Hi and thanks for reading my post!

I'm approaching 1 year of B12 injections and in the last week or two I've been having some occasional coolness in my feet, and sometimes in my lower legs up to my knee. The coolness in my feet sometimes starts as an almost burning pain in my right outer toes. It reminds me of when my feet would get way too cold outside growing up where we had really intense winters. Sometimes in the past month or two I also seem to get the coolness in my left upper chest just around my collarbone and the left side of my neck/sometimes face.

Before being diagnosed with pernicious anemia I started to have trouble bringing words to mind, tinnitus, dizziness, fatigue, nausea, unintentional weight loss, more and more food sensitivities, fairly intense sensory sensitivity which would often end in crying episodes, decreased ability to handle stress, an increasingly short temper, and random sensations of bugs crawling on my feet and toes (for some reason especially when washing my hands or lying down in bed).

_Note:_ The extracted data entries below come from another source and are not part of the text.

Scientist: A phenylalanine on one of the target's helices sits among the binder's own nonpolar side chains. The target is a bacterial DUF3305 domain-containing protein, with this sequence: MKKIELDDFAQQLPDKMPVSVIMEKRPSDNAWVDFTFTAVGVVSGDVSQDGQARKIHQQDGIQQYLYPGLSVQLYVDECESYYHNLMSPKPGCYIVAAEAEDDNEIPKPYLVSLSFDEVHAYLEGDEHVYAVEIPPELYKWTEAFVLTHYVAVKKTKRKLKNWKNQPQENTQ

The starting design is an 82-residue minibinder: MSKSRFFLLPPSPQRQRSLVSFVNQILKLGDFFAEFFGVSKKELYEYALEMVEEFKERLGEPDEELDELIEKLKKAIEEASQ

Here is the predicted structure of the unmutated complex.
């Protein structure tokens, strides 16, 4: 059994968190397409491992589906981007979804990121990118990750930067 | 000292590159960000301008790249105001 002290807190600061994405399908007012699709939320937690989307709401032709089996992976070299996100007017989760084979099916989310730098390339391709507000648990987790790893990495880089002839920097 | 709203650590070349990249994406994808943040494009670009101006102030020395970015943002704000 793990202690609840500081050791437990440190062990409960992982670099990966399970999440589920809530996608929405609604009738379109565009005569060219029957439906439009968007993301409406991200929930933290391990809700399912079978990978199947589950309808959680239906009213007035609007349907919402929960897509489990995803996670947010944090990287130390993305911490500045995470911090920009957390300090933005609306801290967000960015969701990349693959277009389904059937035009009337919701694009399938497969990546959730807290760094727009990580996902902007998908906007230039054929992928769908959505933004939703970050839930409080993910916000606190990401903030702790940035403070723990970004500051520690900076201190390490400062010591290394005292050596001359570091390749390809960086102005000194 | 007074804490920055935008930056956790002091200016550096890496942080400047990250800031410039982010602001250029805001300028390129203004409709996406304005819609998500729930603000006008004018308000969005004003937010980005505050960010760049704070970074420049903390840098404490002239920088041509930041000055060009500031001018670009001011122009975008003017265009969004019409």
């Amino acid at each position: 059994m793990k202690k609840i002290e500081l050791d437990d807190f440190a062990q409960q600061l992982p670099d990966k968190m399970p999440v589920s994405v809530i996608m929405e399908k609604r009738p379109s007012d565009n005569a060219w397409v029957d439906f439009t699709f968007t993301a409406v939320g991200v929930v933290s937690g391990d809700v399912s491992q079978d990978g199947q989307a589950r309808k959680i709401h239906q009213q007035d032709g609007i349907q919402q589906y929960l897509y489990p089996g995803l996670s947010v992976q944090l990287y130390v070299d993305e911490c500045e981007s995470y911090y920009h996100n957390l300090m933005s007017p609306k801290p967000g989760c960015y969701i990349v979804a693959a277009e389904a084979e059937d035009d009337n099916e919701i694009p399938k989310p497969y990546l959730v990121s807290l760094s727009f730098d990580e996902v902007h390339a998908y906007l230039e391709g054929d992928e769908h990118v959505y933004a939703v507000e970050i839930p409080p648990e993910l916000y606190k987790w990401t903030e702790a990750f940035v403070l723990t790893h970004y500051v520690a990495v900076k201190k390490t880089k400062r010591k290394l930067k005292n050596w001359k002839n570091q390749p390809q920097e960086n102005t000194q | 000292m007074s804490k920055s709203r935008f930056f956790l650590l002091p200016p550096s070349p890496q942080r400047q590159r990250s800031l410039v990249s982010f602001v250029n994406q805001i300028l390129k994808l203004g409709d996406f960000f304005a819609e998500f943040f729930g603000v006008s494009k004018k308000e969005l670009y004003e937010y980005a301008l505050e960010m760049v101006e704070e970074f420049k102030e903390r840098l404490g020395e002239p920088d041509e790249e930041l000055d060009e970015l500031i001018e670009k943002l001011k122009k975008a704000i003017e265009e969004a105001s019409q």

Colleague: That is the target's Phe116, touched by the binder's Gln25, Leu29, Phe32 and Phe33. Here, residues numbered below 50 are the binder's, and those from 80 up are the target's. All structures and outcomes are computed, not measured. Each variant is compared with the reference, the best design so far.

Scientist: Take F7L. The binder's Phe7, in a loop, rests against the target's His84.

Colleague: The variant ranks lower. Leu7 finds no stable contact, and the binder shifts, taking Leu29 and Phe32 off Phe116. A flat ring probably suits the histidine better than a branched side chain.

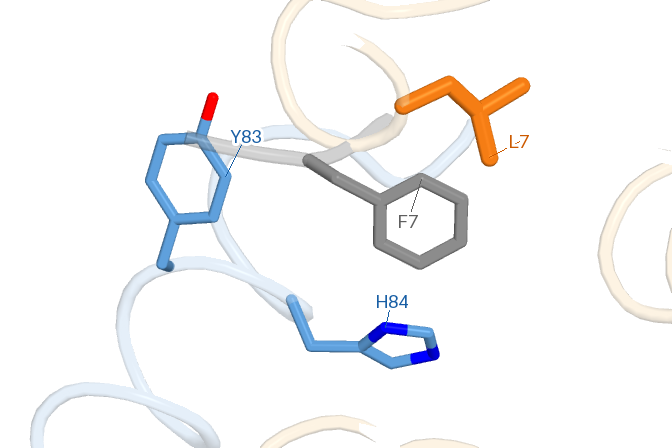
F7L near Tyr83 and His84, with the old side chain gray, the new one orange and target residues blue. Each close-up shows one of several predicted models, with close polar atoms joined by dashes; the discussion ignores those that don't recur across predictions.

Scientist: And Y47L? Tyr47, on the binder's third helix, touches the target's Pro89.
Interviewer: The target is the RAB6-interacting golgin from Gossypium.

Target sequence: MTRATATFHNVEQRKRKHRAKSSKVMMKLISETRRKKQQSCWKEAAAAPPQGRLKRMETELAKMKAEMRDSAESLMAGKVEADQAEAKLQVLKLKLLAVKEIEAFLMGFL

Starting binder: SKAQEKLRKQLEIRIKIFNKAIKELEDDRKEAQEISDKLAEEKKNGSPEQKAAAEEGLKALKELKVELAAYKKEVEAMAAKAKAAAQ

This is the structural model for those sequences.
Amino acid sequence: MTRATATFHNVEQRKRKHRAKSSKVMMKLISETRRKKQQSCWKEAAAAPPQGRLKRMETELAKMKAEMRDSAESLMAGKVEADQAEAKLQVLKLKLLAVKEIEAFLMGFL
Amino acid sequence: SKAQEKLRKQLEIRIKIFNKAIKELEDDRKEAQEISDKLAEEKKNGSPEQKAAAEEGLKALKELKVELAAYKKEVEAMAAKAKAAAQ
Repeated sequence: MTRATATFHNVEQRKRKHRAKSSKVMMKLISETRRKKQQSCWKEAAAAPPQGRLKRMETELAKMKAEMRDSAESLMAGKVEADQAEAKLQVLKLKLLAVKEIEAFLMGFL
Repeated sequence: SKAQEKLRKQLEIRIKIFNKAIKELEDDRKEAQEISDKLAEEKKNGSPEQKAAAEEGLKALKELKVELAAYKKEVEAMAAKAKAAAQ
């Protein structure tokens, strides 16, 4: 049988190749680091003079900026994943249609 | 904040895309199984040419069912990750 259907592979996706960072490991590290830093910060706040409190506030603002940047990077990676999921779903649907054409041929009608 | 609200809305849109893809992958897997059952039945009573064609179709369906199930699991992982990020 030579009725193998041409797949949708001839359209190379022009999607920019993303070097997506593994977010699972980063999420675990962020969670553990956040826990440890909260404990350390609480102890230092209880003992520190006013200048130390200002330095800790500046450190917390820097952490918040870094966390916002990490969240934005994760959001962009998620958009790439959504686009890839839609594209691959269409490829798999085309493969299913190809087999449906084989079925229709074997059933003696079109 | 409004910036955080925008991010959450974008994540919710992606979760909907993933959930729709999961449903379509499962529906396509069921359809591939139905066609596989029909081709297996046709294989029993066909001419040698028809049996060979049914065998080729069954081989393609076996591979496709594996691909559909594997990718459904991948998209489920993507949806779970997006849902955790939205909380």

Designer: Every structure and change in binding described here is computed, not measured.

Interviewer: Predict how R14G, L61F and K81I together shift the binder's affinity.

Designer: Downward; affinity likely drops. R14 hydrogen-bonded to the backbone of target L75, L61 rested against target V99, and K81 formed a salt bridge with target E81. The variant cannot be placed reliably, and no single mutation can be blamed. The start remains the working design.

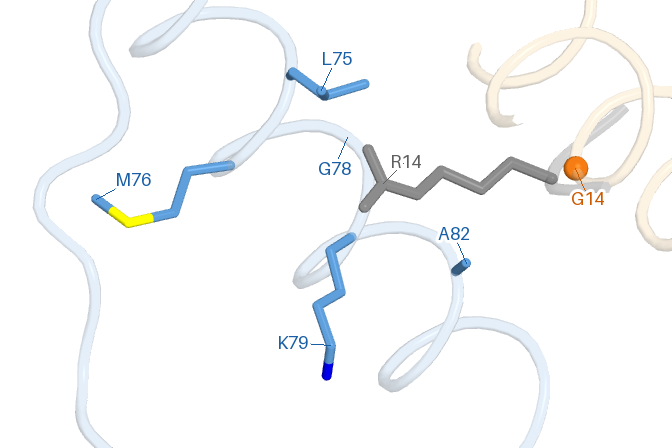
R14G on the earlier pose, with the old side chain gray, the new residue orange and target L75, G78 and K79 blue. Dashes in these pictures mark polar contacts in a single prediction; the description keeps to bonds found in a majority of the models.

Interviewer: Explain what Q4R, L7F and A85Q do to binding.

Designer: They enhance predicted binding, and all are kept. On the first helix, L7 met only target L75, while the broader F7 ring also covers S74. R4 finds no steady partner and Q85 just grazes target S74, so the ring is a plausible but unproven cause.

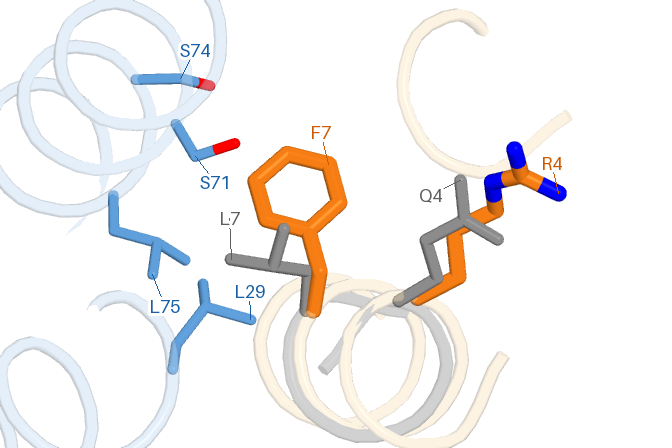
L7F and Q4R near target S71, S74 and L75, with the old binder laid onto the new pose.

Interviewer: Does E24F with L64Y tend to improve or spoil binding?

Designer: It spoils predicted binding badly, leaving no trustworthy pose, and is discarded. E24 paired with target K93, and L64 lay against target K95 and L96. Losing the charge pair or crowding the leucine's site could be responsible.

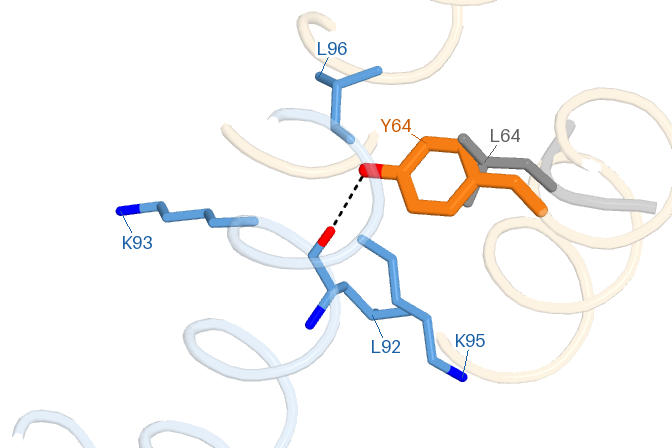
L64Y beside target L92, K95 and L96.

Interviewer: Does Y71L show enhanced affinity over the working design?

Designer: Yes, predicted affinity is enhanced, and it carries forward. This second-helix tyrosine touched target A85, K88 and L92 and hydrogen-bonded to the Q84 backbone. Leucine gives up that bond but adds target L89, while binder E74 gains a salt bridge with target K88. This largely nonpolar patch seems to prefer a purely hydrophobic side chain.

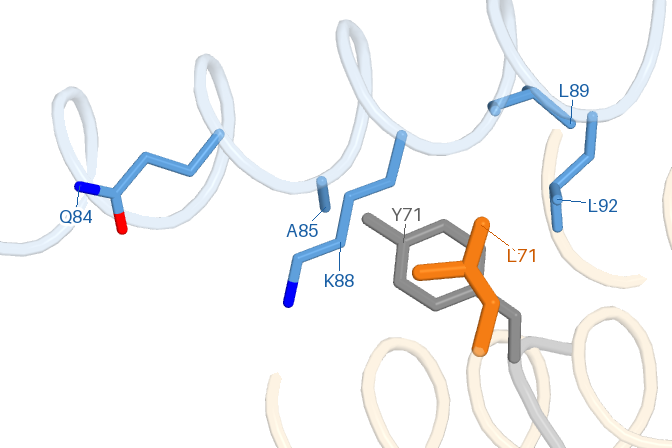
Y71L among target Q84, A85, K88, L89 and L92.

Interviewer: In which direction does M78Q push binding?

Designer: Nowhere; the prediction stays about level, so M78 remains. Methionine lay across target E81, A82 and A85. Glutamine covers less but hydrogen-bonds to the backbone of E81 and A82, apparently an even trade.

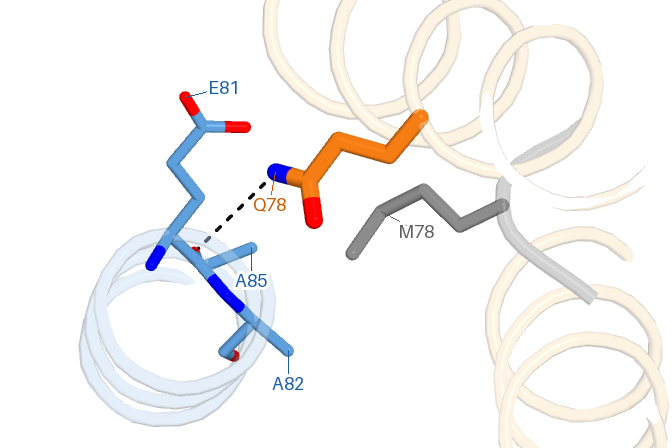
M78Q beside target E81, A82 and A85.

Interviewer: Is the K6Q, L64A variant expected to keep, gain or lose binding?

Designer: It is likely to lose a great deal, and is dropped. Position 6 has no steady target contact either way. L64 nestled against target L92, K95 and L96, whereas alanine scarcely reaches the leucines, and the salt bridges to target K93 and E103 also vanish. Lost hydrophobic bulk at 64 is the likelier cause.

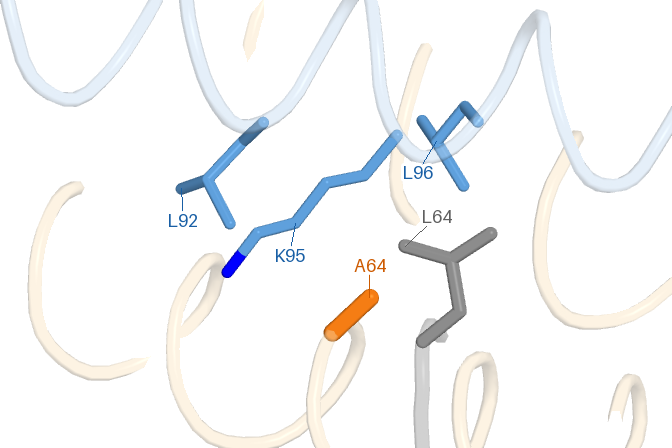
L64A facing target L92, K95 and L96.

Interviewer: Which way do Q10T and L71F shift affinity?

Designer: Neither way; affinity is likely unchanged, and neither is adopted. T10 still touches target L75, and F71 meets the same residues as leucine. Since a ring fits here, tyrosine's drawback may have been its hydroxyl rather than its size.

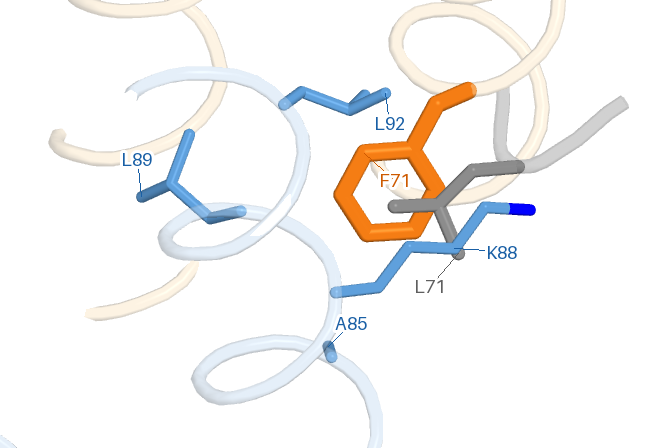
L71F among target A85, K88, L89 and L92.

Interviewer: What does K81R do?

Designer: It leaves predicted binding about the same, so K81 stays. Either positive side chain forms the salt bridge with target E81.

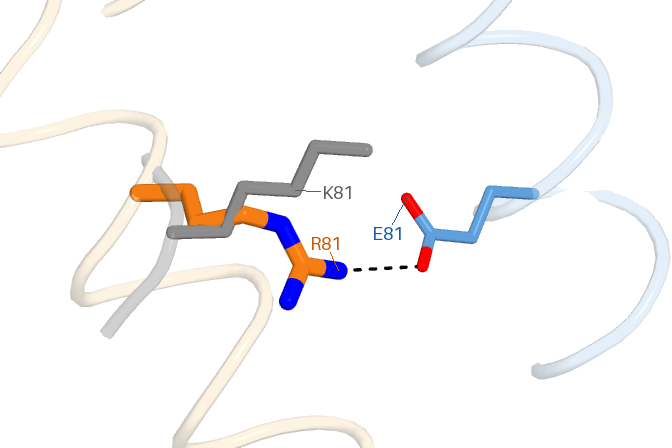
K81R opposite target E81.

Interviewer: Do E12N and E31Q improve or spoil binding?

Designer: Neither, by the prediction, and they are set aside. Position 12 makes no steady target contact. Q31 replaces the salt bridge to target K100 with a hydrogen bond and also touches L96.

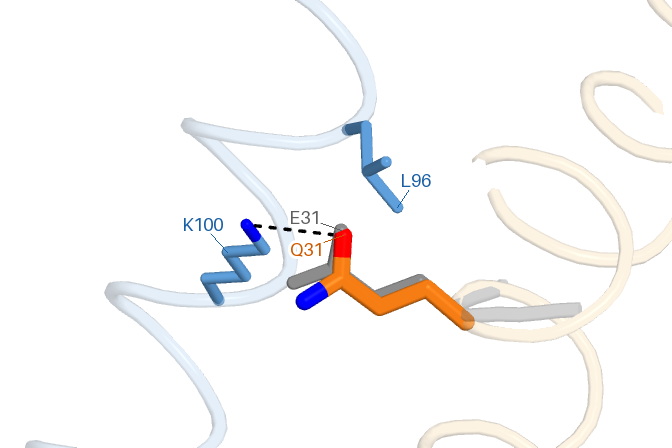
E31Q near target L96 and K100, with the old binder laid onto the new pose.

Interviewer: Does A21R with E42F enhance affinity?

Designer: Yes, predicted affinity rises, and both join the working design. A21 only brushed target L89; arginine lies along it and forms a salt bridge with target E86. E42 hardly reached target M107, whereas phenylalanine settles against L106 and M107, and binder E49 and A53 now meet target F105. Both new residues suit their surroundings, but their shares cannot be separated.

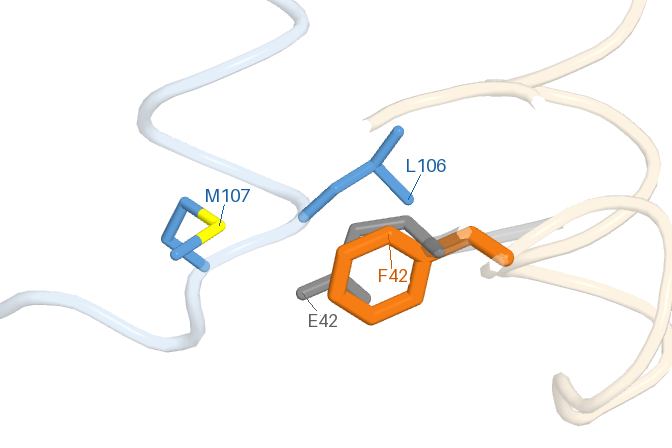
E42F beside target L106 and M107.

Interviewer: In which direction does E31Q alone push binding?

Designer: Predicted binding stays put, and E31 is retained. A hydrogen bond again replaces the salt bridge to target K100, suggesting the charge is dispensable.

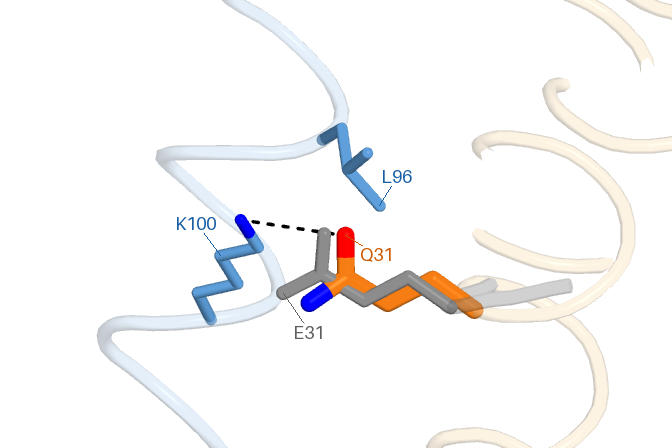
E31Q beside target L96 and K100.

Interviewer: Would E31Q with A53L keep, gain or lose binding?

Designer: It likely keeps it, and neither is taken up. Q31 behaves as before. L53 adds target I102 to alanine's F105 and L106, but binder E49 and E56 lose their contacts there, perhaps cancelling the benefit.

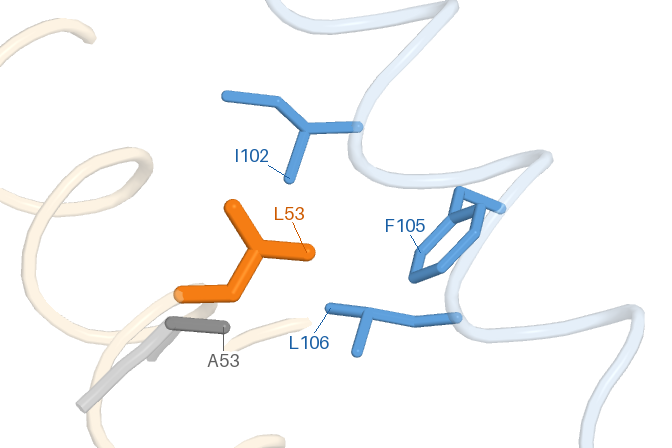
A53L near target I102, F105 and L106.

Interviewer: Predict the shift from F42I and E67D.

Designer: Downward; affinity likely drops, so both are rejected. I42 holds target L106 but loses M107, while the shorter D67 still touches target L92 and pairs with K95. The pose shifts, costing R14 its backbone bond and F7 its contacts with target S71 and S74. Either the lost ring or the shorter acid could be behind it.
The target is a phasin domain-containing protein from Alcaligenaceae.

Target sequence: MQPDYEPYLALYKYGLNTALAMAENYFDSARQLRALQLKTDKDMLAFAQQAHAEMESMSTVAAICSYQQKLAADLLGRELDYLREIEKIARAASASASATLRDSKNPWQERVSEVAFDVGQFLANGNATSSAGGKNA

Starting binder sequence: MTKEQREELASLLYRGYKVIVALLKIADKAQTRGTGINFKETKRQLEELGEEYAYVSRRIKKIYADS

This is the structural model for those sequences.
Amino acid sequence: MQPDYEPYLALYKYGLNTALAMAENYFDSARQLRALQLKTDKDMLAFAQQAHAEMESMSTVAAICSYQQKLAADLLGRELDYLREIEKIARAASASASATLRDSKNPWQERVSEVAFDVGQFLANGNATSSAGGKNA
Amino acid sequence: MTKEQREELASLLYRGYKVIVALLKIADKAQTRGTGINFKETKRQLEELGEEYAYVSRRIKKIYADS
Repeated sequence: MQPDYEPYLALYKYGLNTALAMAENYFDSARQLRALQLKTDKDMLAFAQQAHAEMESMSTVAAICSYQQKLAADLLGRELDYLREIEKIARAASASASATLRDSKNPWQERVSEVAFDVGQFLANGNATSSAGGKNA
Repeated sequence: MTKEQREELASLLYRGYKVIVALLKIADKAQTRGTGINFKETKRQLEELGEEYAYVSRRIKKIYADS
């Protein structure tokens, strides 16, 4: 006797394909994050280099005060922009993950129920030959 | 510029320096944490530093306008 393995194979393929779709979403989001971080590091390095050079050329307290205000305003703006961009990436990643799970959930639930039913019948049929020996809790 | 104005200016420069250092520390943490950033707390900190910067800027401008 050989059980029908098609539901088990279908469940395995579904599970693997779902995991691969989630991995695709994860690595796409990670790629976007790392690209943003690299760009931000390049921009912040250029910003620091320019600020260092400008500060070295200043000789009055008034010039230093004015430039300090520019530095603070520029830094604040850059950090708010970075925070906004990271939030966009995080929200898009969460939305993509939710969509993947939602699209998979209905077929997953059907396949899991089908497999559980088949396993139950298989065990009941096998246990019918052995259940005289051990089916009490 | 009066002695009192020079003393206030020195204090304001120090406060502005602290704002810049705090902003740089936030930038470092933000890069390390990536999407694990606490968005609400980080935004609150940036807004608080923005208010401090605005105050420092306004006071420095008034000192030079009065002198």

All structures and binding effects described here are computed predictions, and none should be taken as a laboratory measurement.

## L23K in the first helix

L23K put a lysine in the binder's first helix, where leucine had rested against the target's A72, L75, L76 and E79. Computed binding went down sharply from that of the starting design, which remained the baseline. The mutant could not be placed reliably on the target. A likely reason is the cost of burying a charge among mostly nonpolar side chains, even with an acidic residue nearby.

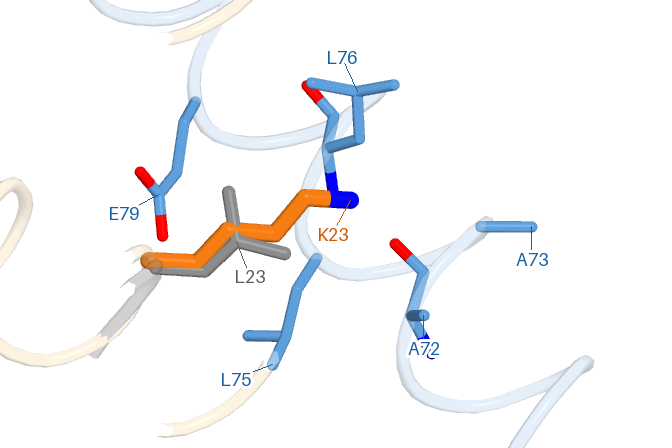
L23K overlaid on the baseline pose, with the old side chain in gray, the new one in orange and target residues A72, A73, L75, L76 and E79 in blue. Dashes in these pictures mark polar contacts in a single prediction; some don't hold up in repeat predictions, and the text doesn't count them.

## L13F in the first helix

Initially after starting B12 injections I gained a lot of weight back and went from feeling like I was struggling with gastroparesis to having a ravenous appetite, not like my previous feeling full after 3 bites of a meal. I would feel light tingling in the left side of my abdomen and I associated it with nerve healing. This was probably my biggest and most noticeable area of healing. Many of my other symptoms seem to be making slow progress, and I almost never have tinnitus anymore.

More recently, in the last 2-3 months, I switched to hydroxocobalamin from cyanocobalamin. Have any of you experienced a sort of coolness in different body parts in the progression of your B12 healing? How long can people keep healing and making progress after starting treatment?

I also recently, in the last month or so, started taking a super low dose of Pepcid 1x daily and the lowest dose of liquid Cromolyn Sodium before meals to help with my intense food sensitivities. I have quite bad histamine intolerance and my doctors think I have mast cell activation syndrome.

Reading online information, it seems like the general consensus is that H2 blockers can be linked to B12 deficiency when taken at high doses for long periods of time, but I inject B12 and take a super low dose so it doesn't seem to me like it should be an issue. Does that sound right?

Does anyone else take Cromolyn or know if it can interfere with B12 injections? It's a mast cell stabilizer, and in my researching I found some people think it works to keep mast cells from degranulating by blocking calcium from being absorbed inside the cells.

Thanks for sticking with me this long and thanks in advance for your insights, Happy Thanksgiving!🦃🍁 I'm thankful for all of you and this forum!